Years ago, when CPUs were very slow, the choice of the type of variable was actually an important choice. With modern managed programming languages, even the most primitive data types perform quite the same, but in some cases specific and different behaviors still exist regarding data type performance, in terms of throughput and resource usage.
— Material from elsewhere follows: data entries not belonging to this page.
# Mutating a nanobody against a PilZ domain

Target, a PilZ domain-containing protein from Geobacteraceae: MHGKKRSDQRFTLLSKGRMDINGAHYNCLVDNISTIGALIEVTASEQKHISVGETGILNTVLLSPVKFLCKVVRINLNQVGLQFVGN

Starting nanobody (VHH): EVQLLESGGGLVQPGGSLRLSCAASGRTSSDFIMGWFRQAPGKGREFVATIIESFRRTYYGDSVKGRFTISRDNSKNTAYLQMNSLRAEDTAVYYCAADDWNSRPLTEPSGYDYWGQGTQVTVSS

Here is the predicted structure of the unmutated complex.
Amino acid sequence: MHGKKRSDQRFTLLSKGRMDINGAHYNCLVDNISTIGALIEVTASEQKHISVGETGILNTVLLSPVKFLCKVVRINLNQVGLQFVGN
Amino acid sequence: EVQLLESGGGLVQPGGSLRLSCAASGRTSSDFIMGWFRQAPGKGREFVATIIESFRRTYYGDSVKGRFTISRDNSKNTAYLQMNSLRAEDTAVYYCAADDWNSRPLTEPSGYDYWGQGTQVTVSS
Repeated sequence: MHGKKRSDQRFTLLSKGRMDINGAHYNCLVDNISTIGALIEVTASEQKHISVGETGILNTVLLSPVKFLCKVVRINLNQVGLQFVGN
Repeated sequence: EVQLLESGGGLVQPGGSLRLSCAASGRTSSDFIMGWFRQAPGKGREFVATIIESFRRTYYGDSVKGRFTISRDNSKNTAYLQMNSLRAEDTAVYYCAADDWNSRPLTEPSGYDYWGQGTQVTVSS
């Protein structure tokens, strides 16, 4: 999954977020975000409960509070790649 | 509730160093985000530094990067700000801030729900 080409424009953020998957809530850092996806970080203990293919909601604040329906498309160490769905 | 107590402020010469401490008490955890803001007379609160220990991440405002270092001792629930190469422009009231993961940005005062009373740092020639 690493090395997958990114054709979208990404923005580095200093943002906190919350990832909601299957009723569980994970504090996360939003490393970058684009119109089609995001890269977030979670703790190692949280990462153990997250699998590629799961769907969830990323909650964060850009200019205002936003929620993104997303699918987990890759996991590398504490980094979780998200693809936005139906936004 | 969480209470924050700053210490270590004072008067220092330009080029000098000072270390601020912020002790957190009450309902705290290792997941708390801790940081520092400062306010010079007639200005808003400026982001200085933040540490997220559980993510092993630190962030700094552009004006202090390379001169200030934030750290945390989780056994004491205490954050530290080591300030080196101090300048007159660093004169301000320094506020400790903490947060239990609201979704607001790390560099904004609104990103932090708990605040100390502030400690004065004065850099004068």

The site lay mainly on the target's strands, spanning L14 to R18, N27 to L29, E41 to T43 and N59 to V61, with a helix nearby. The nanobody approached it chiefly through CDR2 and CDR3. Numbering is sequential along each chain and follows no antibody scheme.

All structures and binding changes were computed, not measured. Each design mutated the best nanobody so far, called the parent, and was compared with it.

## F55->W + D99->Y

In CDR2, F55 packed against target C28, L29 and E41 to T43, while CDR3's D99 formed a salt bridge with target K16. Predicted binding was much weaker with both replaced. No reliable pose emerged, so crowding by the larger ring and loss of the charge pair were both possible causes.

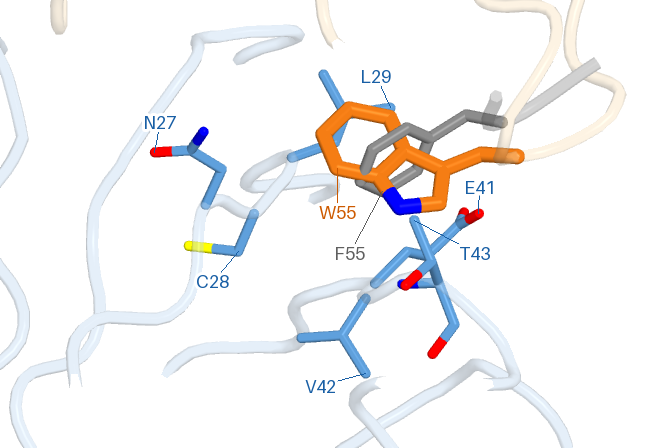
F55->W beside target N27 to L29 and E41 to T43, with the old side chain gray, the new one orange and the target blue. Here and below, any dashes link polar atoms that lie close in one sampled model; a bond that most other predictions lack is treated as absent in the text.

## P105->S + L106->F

The following is a sample application that is useful for checking data type speed in randomly generating and sum ten million data items of primitive values. Obviously, such sample code is not able to give any kind of absolute speed rating. It is a simple demonstration application that is useful for giving an idea of different data-type performance behavior:

//a random value generator
var r = new Random();

//repeat 10 times the test to have an averaged value
var stopwatchResults = new List<double>();

//a stopwatch for precision profiling
var w = new Stopwatch();

w.Start();
//change type here for testing another data type
var values = Enumerable.Range(0, 10000000).Select(i => (float)(r.NextDouble() * 10))
    .ToArray();

w.Stop();
Console.WriteLine("Value array generated in {0:N0}ms", w.ElapsedMilliseconds);

for (int j = 0; j < 10; j++)
{
    w.Reset();
    w.Start();

    //change type here for testing another data type
    float result = 0;

    //sum all values
    foreach (var f in values)
        result += f;

    w.Stop();
    Console.WriteLine("Result generated in {0:N0}ms", w.ElapsedMilliseconds);
    stopwatchResults.Add(w.ElapsedMilliseconds);
}

Console.WriteLine("
-> Result generated in {0:N0}ms avg", stopwatchResults.Average());
Console.ReadLine();

When executed, this application gives an average execution time. Here are some results per data type that were executed on my laptop, which has a quad-core Intel i7-4910MQ, running at 3.9Ghz in turbo mode.

Note

Please note that the following values are only useful in relation to each other and they are not valid speed benchmark results.

Type

Average result

Int32

37 ms

Int16

37 ms

Int64

37 ms

Double

37 ms

Single

37 ms

Decimal

328 ms

As expected, all data types with a footprint of 32 or 64 bits executed at the same on my 64-bit CPU within the CLR execution environment, but the Decimal data type, which is actually a 128 floating-point number, executed almost 10 times slower than all the other data types.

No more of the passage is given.